Washington’un, Suriye konusunda, Türkiye’yi ortada bıraktığı; bunu yapmakla kalmayıp örtülü/açık karşısına aldığı bir gerçektir. Bunu herkes görebilmektedir. ABD’nin bu yaklaşımı, Ankara’yı, Suriye konusunda, Rusya ve İran ile birlikte çalışmaya itmiştir. Ve bu “birliktelik” sayesindedir ki, Türkiye, “beka sorununu” kontrol edebilir bir noktada tutabilmiştir. Böyle değerlendiriyorum ve bunun, Ankara’yı, Moskova’ya ve Tahran’a “borçlu” kıldığını düşünüyorum. Hal böyle iken, gönlünden bir türlü ABD’yi çıkaramamış Ankara’nın, ABD’nin İran’a yönelik politikasının ya da senaryosunun bir parçası olabileceğini, oldukça zayıf bir ihtimal olsa bile, hala düşünebiliyorum, tamamıyla zihnimden dışlayamıyorum. Böyle bir tabloda, bir an için, Ankara’nın Washington ile hala örtülü ilişki içinde olduğu varsayılsa, bu, Türkiye için bir “felaket” olmaz mı?
Buradan hareketle şöyle düşünemez miyiz?
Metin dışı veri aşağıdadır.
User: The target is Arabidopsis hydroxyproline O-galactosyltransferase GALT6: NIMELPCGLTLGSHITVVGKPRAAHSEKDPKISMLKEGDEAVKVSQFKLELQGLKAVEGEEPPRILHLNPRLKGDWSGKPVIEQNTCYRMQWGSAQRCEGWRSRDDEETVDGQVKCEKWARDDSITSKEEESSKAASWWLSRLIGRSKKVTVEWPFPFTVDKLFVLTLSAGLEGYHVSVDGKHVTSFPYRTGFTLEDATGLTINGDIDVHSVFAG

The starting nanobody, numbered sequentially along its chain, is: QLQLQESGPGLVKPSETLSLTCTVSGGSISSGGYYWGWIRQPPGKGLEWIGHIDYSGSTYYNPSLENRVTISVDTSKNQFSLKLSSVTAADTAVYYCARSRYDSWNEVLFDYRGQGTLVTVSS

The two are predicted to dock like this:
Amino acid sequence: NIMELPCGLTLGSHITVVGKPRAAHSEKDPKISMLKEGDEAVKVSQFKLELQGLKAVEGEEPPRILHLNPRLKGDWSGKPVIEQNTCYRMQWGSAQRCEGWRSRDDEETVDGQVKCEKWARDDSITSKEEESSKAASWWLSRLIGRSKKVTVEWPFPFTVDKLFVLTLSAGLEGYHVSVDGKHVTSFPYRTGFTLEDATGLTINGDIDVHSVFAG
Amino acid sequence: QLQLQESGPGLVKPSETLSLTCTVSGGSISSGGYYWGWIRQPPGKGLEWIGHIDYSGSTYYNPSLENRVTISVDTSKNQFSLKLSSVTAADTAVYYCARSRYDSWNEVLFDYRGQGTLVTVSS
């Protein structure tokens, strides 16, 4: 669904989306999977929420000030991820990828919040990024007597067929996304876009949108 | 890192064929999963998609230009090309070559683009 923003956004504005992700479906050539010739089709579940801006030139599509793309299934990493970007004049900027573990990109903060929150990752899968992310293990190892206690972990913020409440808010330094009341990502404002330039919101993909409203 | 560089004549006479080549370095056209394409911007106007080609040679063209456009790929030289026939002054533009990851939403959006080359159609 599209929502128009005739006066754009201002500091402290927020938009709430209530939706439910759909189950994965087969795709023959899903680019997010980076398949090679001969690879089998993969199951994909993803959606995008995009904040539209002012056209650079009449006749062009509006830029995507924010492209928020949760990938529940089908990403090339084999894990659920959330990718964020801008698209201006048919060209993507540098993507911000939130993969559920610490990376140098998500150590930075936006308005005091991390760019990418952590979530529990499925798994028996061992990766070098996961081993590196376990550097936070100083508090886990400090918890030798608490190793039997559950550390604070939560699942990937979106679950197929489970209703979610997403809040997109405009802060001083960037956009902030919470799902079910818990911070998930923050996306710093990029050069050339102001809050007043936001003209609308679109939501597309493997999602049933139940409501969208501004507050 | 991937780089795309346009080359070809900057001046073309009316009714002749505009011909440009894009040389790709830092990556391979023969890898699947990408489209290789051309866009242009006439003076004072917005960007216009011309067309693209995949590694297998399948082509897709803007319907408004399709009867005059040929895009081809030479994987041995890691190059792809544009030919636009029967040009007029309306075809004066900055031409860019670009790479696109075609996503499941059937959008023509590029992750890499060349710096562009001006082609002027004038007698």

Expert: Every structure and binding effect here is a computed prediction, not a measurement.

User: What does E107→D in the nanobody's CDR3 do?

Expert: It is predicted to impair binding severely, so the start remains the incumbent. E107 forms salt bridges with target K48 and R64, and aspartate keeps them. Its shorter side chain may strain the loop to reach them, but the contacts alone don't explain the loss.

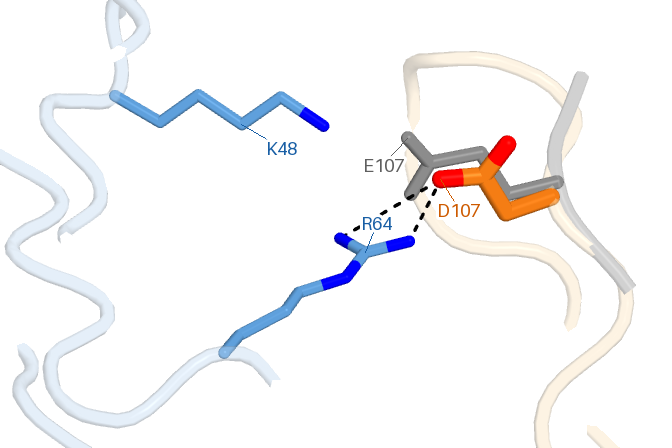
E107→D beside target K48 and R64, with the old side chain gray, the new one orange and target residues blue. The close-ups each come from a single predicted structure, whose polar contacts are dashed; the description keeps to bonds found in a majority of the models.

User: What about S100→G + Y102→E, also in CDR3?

ABD’nin Türkiye’ye yönelik yaptırım kararı, işte tam da bu noktada devreye giriyor ve Ankara ile Washington arasındaki İran’a yönelik muhtemel bağlantının üzerindeki “örtüyü” daha da kalınlaştırarak, Türkiye’yi bir felaketten koruyor!…
Türkiye açısından, ABD’nin Türkiye’ye yaptırım kararının “devamının” gelmesi ve “Metal Fırtınası” isimli kitapta işlenen senaryoda olduğu gibi ABD’nin Suriye sınırından Türkiye’ye girip Türkiye’yi (tıpkı Irak’ı işgalinde olduğu gibi) işgal etmesi de bir felaket; Ankara’nın İran’a yönelik bir ABD müdahalesinin bir parçası olması da bir felaket!… Geldiğimiz noktaya bakın: Türkiye için, felaketler içinden felaket beğeniyoruz!…
ABD’nin Türkiye’ye yaptırım kararı ile ilgili yukarıda değinilen çağrışımlar, yorumlar ya da anlam yüklemeleri; 16 yıldır Türkiye’yi tek başına yöneten mevcut iktidarın dış politikaya (uluslararası ilişkilere) dair artık herkesçe, “yalnızlık” ve “güvensizlik” olarak bilinen yaklaşımının etkisinde, akademik çalışma alanı bu konular olan ve askeri bürokraside uluslararası hukuk uzmanı/müşaviri olarak bir geçmişe sahip bulunan yazarın deneyimlerinin, birikimlerinin ve sezgilerinin ürünüdür.
Türkiye’yi 16 yıldır tek başına yöneten iktidarın dış politikaya ilişkin tercihlerinden ya da uluslararası ilişkilerinden hala emin olunamamakla beraber, yukarıda değinilen, biri ABD’nin Türkiye’yi hedef aldığı, diğeri Türkiye’nin İran konusunda ABD ile birlikte hareket edebileceği şeklindeki iki farklı seçenekten birincisinin daha ağır bastığını ifade etmem gerekir.
Son olarak, ABD’nin Türkiye’yi karşısına aldığı bir durumda, Türkiye’nin ABD karşısında İran’ın ve Rusya’nın desteğine ne kadar mazhar olabileceğini oldukça tartışmalı bulduğumu da belirtmeliyim.
osmetoz/ascmer, www.ascmer.org, 03 Ağustos 2018.
[i] https://tr.sputniknews.com/turkiye/201808021034570537-mahir-unal-turkiye-abd-yaptirim-cevabi/, 03 Ağustos 2018.
[ii] Ahmet Hakan, Köşe Yazısı, Hürriyet Gazetesi, 03 Ağustos 2018, s. 4.